Quite a while ago I had a cat who was a mix of a Siamese and a Burmese. Newton was affectionate, intelligent, mischievous, and playful. I learned that Tonkinese were descended from Siamese and Burmese, and so I knew that was what I was going to check first when Newton went to wait for me at the Rainbow Bridge. When the time came, I went to get two Tonkinese kittens whom I intended to name Calvin and Hobbes. There were nine available, and when the kennel door was opened, one immediately jumped out, sat in my lap, and started purring; thus Calvin was an easy first choice. One of the others was playfully pouncing on the rest, and he seemed a natural choice for Hobbes. I sat with them for a while to make sure I was happy with my choices, and just as I was getting ready to go, another jumped in my lap, looked up at me, and purred. I couldn’t just leave him behind, so I left with three instead of two and named the third one Kant. It turned out that Kant and Calvin were littermates.
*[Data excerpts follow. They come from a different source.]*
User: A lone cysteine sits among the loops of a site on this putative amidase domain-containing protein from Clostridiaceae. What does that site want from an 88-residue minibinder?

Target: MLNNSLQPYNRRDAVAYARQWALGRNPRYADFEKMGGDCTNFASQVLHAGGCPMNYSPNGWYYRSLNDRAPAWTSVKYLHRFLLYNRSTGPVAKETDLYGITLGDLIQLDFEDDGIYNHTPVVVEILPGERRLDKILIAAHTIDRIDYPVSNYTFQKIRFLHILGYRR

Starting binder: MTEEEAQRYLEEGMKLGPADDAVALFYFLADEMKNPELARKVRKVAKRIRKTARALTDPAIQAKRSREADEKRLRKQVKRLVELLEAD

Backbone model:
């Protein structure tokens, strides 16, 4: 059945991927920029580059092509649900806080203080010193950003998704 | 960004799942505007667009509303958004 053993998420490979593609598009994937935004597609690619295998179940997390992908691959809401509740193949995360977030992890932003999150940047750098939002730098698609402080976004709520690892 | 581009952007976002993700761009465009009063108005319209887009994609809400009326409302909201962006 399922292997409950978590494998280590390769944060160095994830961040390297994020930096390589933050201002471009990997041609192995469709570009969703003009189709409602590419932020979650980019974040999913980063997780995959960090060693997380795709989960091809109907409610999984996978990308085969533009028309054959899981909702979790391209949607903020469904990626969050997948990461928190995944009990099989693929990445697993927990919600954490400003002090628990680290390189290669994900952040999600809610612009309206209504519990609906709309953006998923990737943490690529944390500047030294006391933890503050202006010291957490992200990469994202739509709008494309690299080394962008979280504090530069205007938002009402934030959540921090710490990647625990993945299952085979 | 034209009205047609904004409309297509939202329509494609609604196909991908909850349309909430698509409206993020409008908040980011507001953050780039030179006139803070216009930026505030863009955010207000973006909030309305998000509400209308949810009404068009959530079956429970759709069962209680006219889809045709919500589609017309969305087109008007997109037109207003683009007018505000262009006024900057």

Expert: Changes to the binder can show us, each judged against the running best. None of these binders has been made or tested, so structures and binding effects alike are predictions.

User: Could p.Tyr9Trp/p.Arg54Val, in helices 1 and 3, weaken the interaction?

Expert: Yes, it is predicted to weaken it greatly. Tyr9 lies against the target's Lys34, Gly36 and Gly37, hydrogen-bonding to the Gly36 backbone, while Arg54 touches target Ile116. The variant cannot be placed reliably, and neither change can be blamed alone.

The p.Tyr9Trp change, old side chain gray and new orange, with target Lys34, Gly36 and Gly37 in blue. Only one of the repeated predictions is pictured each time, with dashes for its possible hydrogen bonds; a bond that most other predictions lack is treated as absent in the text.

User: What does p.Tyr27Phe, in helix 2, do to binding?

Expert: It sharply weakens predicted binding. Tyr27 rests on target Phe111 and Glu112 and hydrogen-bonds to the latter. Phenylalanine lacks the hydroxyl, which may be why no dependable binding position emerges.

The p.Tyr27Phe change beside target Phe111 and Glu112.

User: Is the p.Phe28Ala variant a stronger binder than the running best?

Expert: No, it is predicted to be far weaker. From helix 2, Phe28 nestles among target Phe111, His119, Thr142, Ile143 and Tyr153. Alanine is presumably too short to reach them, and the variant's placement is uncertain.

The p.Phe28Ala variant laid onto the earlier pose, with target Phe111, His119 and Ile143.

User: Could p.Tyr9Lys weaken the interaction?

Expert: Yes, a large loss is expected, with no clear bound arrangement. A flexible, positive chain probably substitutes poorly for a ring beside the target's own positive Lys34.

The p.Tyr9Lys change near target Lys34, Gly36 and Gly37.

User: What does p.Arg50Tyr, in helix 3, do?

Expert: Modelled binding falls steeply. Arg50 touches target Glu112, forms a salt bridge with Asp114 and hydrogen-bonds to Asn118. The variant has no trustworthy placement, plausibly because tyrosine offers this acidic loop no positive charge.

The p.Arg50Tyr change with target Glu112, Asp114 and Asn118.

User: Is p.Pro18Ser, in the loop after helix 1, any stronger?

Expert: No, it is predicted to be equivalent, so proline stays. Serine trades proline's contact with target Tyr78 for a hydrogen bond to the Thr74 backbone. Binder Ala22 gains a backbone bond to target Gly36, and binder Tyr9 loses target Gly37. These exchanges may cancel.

The three of them were the best traveling cats I’ve ever had. Whether it was a trip to the vet or a long drive to visit my parents, as soon as the cat carrier came out, they all voluntarily went in it. They were pretty much inseparable. The photo “The Boys” I’ve attached of the three of them together is my favorite, but it was pretty typical. That’s Hobbes on the left, Calvin in the middle, and Kant on the right. Whenever I returned home from work, I’d find the three of them were snuggling together like this. When they saw me, Calvin would be the first to get up and greet me, and the other two would follow close behind.
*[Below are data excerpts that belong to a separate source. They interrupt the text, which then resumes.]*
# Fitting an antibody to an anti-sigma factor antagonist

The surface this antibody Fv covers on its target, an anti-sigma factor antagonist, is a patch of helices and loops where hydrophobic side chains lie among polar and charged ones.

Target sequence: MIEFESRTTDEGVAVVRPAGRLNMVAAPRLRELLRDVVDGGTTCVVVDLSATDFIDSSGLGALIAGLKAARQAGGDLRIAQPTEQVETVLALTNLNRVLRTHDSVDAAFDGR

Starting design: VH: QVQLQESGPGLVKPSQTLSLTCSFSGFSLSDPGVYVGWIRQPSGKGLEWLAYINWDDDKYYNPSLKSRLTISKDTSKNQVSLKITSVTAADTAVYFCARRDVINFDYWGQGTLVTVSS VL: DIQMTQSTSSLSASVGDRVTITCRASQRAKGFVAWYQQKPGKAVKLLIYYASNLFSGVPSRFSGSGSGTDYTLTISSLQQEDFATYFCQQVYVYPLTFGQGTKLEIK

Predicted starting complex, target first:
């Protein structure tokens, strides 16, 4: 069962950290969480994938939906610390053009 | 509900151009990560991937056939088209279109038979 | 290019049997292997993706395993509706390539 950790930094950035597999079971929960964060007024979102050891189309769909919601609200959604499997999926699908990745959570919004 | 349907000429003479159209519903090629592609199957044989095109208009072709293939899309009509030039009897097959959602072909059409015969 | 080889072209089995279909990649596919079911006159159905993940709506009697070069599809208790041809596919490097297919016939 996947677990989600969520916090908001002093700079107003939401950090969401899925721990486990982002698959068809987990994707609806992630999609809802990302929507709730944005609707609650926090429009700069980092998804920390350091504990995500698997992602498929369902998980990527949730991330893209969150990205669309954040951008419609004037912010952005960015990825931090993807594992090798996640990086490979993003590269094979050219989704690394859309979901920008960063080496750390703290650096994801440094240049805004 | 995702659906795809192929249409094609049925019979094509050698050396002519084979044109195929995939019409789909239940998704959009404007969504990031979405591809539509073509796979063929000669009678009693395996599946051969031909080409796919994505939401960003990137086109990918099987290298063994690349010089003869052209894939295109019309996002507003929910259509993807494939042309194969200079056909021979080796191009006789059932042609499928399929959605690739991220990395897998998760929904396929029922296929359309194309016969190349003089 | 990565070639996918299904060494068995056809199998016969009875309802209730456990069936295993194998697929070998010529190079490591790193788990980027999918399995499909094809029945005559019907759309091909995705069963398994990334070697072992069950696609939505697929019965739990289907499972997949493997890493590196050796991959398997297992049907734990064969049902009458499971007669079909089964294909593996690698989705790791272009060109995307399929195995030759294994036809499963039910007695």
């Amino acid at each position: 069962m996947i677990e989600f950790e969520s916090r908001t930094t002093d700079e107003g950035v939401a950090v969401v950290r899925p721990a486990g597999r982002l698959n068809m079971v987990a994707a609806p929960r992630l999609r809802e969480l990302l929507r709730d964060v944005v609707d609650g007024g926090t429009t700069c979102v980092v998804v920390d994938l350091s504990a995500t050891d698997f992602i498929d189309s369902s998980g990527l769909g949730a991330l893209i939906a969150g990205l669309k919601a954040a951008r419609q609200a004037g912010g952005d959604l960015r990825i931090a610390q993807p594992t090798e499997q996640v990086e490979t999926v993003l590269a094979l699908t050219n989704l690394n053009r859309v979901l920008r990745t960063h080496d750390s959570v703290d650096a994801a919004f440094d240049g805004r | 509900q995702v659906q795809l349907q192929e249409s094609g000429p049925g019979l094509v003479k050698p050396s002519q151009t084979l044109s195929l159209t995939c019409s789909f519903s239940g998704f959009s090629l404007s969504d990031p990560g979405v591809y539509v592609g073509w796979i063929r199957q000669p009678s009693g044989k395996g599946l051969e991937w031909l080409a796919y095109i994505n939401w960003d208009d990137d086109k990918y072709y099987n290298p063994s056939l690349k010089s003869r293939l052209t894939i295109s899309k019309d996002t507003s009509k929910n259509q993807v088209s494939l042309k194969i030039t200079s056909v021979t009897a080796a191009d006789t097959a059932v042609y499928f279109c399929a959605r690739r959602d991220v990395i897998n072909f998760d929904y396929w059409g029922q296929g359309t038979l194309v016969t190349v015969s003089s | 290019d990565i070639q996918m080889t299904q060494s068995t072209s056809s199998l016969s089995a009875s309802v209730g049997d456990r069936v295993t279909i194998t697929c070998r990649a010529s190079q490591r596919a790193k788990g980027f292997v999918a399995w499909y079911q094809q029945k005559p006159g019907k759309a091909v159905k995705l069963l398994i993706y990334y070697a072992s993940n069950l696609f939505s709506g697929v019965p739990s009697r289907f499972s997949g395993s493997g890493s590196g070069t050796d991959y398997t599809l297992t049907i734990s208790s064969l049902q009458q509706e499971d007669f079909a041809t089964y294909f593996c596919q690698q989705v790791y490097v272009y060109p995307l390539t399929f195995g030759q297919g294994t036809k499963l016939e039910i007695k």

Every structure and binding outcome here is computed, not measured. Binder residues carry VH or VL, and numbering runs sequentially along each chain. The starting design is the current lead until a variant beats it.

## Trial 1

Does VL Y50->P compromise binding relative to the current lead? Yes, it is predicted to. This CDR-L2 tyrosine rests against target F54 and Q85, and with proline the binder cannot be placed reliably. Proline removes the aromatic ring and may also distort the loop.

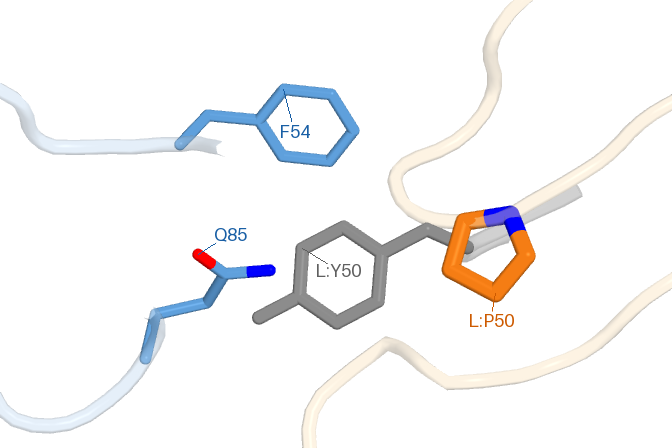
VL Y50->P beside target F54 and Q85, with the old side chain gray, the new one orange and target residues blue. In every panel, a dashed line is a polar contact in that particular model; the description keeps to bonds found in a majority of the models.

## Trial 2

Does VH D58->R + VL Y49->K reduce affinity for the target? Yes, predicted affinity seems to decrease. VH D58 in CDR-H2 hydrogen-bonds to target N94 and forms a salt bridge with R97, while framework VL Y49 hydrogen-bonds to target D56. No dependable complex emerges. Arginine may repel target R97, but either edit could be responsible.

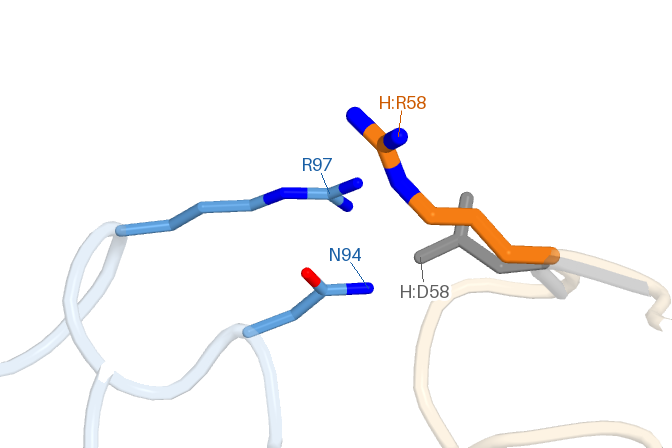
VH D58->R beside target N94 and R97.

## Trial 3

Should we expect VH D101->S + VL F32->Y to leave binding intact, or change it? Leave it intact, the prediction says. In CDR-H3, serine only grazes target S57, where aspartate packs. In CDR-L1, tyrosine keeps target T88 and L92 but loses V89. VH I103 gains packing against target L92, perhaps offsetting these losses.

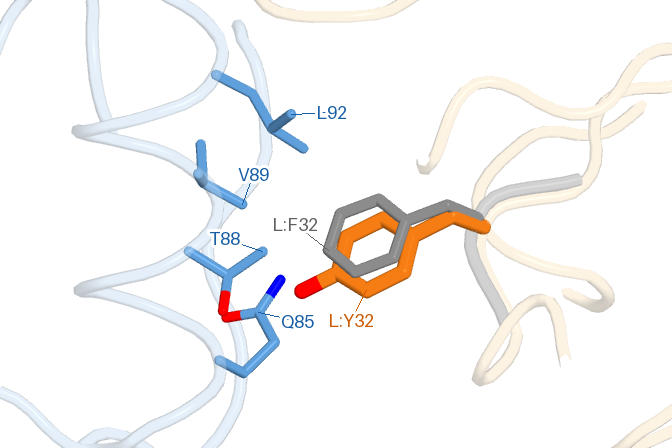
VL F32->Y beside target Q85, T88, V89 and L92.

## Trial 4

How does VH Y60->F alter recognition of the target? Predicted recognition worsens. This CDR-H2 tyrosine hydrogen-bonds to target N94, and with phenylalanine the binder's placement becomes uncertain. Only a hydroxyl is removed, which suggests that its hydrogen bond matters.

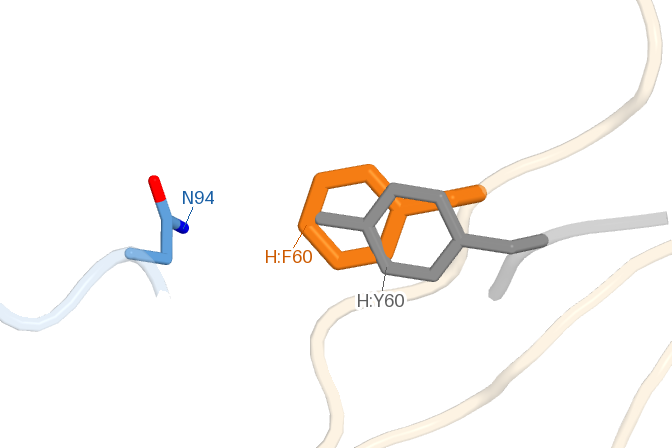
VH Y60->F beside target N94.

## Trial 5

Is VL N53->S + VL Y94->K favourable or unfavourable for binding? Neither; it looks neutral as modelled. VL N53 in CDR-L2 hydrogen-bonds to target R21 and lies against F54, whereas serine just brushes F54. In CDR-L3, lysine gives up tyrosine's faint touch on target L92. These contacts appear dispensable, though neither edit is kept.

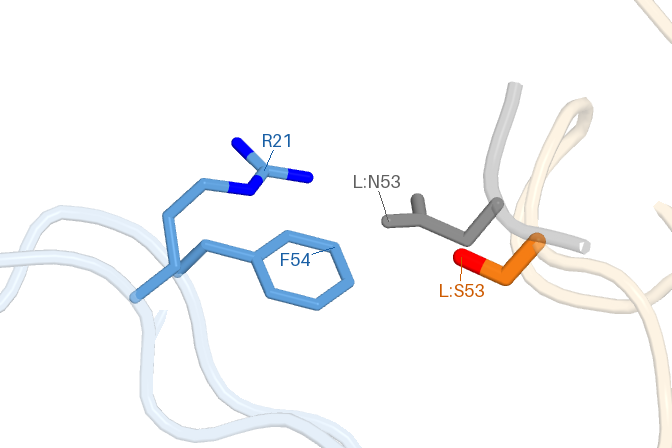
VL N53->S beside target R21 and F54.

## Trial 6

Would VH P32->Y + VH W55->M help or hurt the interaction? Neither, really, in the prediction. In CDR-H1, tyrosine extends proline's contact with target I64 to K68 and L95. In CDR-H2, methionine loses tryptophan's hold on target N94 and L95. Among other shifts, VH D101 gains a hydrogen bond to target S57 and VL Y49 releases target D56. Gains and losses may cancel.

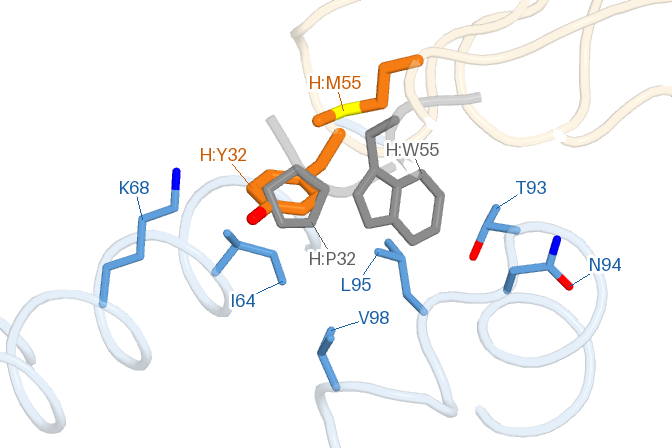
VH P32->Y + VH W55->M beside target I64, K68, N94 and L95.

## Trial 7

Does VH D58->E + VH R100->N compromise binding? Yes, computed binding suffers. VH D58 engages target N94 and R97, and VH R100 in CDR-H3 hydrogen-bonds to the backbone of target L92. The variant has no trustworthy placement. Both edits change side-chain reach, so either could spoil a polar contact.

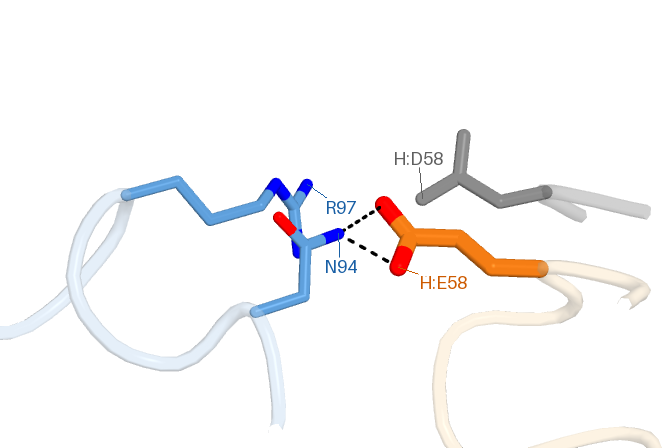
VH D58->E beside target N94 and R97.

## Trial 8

Hobbes soon taught me how to play fetch. He’d drop a cat toy at my feet, wait for me to throw it, and then run to get it and drop it at my feet again. He also learned that he could jump from the floor to perch himself on my shoulder, initially using his claws to catch ahold, but eventually learning to balance himself without his claws (presumably in response to my yelps of discomfort when he dug his claws in). Calvin learned leaping from him, and eventually figured that he could jump up to the top of open doors as well (see attached picture). Each of them enjoyed what I called “the Daddy train”—sitting on my shoulder while I went about my business in the house.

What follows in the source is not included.